WORK TASK — Leave every picture out, and give again exactly the lines from the one containing "M52I/A58T near target Ile12, Gly14 and Pro36." through the end of the listing.

★ ★ ★

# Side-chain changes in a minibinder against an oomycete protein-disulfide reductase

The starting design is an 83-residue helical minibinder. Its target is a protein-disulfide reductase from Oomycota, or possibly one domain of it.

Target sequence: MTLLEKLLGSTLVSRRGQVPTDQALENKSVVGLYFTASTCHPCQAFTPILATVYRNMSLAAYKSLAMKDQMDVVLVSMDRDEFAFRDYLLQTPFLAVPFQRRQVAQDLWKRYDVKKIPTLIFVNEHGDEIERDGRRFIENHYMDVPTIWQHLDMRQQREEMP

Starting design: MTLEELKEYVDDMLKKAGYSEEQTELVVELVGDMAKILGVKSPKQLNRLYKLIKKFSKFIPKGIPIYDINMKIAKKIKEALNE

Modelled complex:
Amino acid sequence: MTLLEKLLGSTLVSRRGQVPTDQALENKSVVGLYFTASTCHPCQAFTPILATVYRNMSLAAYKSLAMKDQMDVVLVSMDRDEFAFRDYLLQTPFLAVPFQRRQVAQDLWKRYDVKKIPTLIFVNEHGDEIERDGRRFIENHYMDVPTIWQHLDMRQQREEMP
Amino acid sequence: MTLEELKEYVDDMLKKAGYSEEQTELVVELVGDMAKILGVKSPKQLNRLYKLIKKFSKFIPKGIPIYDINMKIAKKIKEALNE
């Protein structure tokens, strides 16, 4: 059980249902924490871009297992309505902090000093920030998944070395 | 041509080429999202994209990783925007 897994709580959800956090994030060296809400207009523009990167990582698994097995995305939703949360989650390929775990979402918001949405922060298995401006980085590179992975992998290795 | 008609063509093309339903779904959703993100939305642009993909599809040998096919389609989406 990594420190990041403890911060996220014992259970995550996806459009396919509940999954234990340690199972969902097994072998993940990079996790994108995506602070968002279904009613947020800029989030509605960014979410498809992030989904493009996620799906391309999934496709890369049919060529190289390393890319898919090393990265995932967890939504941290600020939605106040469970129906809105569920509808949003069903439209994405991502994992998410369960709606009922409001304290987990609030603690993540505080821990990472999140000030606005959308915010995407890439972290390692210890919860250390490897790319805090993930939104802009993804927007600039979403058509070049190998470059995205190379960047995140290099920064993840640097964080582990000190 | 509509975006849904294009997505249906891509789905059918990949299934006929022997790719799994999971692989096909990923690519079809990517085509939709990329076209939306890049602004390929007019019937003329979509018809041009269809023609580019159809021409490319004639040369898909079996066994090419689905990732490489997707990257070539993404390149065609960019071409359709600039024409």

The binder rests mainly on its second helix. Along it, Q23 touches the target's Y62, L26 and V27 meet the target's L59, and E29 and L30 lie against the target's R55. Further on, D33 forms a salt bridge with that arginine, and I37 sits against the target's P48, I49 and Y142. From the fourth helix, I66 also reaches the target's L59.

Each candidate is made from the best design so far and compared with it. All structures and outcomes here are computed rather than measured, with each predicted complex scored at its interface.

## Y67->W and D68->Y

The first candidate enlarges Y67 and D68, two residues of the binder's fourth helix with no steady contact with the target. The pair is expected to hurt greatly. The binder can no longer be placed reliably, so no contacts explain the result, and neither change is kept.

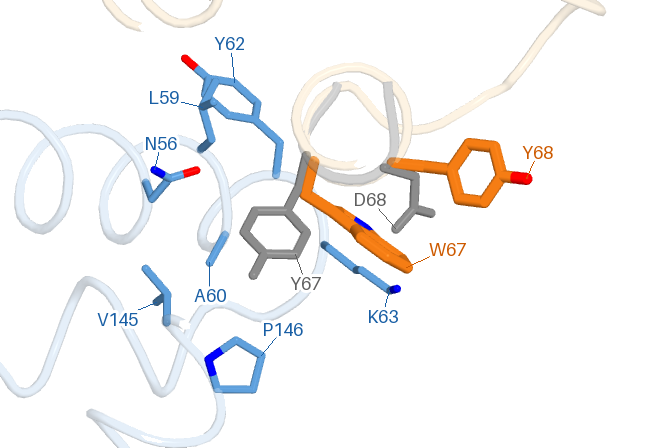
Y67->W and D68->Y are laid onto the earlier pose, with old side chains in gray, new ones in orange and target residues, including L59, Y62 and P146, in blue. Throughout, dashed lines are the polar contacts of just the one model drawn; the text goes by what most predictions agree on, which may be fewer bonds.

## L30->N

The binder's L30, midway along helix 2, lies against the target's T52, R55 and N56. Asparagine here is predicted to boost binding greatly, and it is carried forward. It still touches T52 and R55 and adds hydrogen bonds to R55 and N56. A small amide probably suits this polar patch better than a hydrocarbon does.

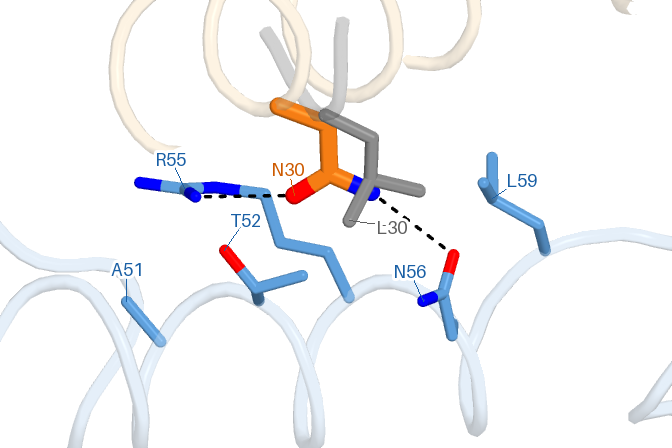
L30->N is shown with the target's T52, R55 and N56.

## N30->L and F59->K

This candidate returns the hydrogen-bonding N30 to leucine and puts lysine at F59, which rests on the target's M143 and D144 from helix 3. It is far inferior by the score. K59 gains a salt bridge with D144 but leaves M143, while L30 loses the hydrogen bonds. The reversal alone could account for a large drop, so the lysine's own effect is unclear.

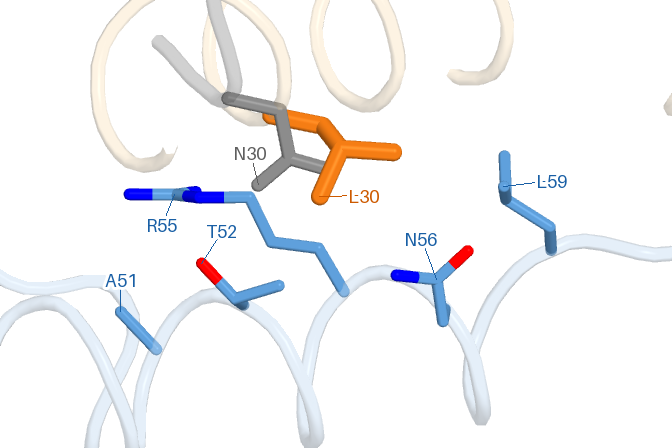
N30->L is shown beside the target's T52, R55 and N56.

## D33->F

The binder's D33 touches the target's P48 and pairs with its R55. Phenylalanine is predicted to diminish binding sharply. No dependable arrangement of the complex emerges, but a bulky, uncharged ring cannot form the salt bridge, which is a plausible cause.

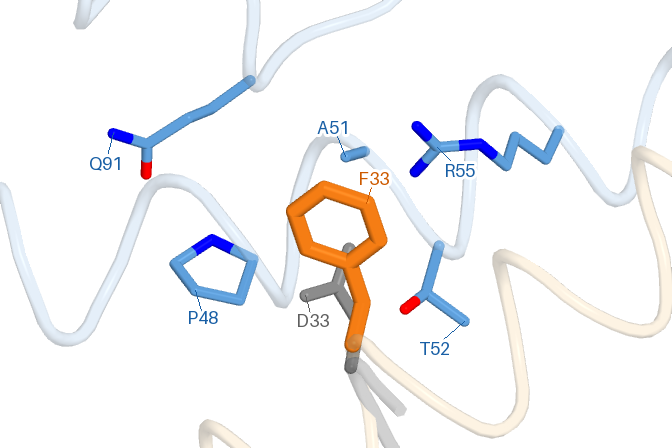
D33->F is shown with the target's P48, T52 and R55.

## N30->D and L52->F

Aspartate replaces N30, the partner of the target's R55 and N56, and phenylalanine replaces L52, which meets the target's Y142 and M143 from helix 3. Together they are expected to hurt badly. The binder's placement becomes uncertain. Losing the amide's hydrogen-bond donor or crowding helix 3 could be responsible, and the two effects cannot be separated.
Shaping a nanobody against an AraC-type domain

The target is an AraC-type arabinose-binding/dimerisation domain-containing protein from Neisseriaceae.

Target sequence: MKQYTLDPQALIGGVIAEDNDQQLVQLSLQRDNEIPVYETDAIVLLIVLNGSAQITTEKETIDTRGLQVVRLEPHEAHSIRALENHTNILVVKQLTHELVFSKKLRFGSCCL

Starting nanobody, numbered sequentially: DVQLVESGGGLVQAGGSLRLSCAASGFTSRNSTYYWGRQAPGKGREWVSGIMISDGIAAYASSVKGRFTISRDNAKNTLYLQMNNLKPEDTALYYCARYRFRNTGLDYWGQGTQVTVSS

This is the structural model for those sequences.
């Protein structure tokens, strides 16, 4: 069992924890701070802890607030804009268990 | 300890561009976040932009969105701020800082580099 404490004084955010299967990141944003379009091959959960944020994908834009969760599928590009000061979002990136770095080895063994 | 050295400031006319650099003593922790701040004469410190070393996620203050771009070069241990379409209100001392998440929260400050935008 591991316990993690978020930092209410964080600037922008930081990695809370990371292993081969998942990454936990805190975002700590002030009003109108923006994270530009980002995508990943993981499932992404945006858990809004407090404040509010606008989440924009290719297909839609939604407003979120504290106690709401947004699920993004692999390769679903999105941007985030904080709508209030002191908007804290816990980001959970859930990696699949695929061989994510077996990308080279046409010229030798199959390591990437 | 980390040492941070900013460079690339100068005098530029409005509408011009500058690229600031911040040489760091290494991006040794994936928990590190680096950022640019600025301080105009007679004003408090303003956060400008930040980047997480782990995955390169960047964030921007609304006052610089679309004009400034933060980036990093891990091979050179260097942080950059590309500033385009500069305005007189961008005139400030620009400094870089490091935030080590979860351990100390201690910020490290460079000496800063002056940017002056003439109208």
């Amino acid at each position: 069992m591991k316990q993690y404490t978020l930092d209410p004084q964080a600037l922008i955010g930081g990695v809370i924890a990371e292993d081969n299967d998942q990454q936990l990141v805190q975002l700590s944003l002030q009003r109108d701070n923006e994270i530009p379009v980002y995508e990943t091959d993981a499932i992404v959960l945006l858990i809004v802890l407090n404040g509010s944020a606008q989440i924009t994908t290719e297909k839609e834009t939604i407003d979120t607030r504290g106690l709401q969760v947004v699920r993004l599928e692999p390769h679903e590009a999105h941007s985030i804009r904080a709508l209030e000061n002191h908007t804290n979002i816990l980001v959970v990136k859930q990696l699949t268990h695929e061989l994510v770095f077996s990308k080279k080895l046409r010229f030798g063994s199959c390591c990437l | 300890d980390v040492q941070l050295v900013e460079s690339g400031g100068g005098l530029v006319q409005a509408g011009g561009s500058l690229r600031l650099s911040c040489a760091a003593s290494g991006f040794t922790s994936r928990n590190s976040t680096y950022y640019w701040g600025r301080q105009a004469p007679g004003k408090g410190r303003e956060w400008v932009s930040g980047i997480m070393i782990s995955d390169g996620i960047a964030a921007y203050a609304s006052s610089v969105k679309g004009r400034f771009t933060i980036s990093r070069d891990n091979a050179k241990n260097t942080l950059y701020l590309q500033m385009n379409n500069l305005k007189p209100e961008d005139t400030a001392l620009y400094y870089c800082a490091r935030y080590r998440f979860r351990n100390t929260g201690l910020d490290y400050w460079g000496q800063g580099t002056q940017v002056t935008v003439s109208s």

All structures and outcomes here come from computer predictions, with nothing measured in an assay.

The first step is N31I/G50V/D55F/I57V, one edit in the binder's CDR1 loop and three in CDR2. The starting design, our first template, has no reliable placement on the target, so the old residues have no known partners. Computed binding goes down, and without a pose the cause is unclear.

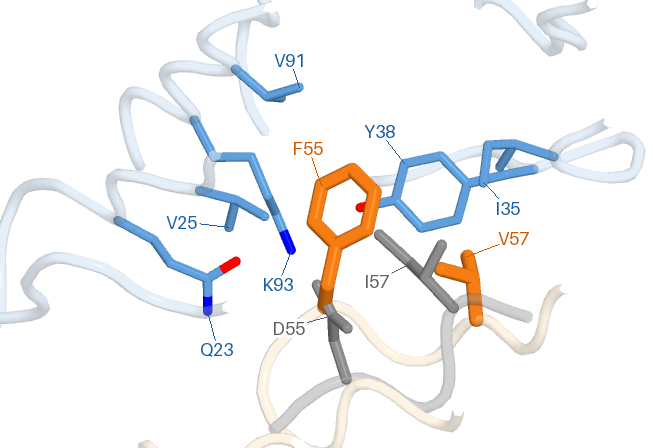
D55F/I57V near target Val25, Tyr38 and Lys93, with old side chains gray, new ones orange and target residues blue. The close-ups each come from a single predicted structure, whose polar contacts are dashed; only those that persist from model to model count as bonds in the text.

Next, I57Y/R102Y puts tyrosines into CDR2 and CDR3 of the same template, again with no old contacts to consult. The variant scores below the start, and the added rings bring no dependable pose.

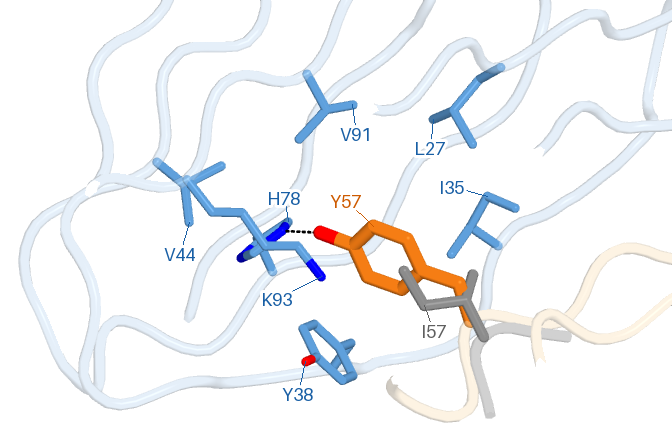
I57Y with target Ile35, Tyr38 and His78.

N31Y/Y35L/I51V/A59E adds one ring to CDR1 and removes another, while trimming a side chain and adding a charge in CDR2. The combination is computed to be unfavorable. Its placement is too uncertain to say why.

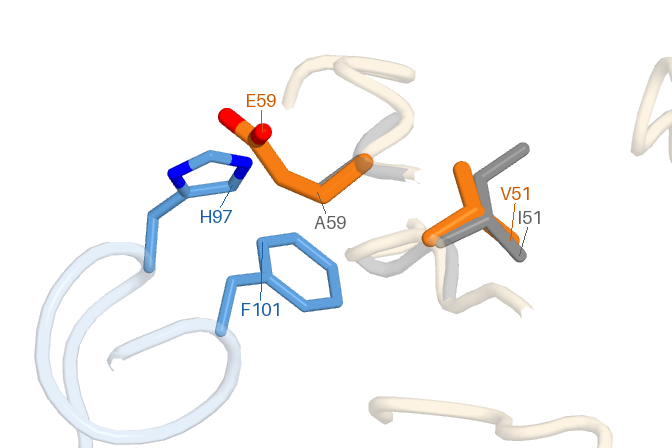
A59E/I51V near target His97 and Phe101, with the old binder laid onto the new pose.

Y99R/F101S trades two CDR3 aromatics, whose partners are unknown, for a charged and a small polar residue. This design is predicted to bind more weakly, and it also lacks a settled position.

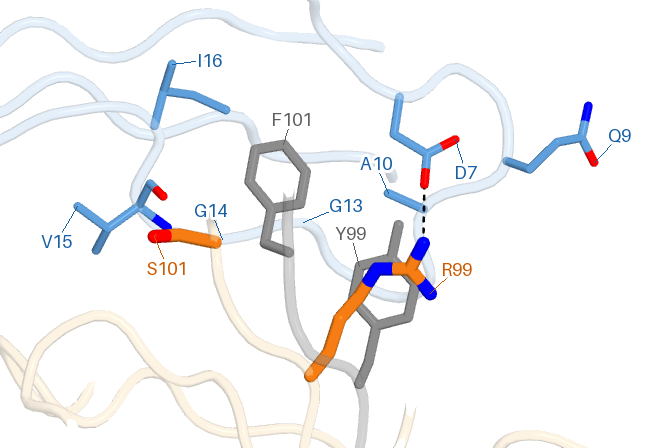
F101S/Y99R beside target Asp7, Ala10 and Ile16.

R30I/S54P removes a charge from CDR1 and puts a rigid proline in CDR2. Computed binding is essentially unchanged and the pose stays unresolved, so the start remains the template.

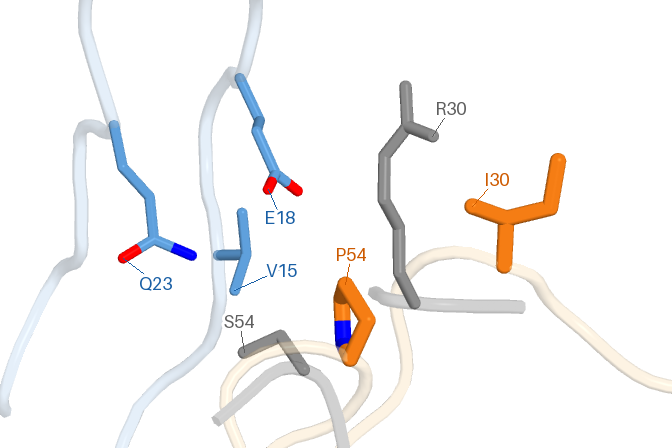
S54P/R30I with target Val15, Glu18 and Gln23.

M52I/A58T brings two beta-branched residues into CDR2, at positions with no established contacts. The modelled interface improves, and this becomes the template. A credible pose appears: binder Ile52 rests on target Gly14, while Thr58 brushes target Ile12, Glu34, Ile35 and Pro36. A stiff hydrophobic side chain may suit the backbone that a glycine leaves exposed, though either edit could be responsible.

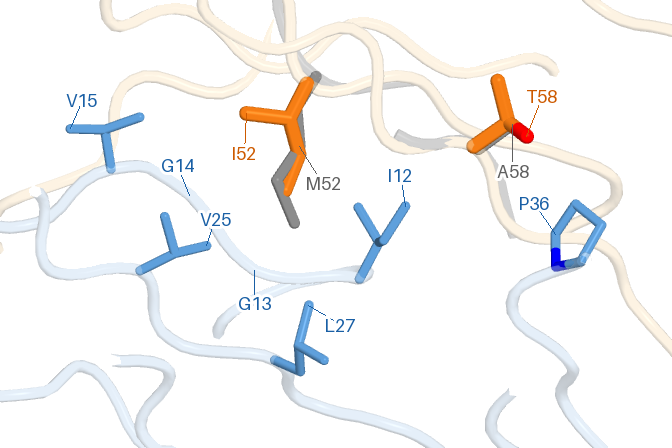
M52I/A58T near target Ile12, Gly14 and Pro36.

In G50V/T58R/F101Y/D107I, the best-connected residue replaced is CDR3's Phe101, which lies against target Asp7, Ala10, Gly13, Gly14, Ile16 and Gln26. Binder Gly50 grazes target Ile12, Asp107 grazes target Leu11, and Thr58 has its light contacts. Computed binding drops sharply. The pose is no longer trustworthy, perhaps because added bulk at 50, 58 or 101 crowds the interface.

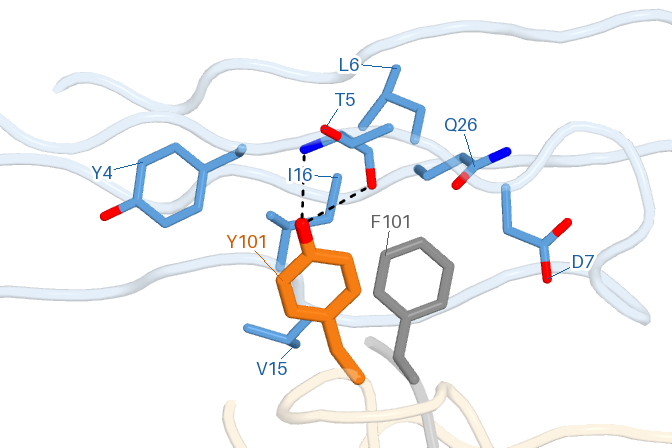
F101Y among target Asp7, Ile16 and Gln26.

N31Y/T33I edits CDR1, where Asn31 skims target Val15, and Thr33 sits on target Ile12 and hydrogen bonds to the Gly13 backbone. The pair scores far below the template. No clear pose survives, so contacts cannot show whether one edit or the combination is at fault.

★ ★ ★

RESULT OF THIS EXERCISE —
M52I/A58T near target Ile12, Gly14 and Pro36.

In G50V/T58R/F101Y/D107I, the best-connected residue replaced is CDR3's Phe101, which lies against target Asp7, Ala10, Gly13, Gly14, Ile16 and Gln26. Binder Gly50 grazes target Ile12, Asp107 grazes target Leu11, and Thr58 has its light contacts. Computed binding drops sharply. The pose is no longer trustworthy, perhaps because added bulk at 50, 58 or 101 crowds the interface.

F101Y among target Asp7, Ile16 and Gln26.

N31Y/T33I edits CDR1, where Asn31 skims target Val15, and Thr33 sits on target Ile12 and hydrogen bonds to the Gly13 backbone. The pair scores far below the template. No clear pose survives, so contacts cannot show whether one edit or the combination is at fault.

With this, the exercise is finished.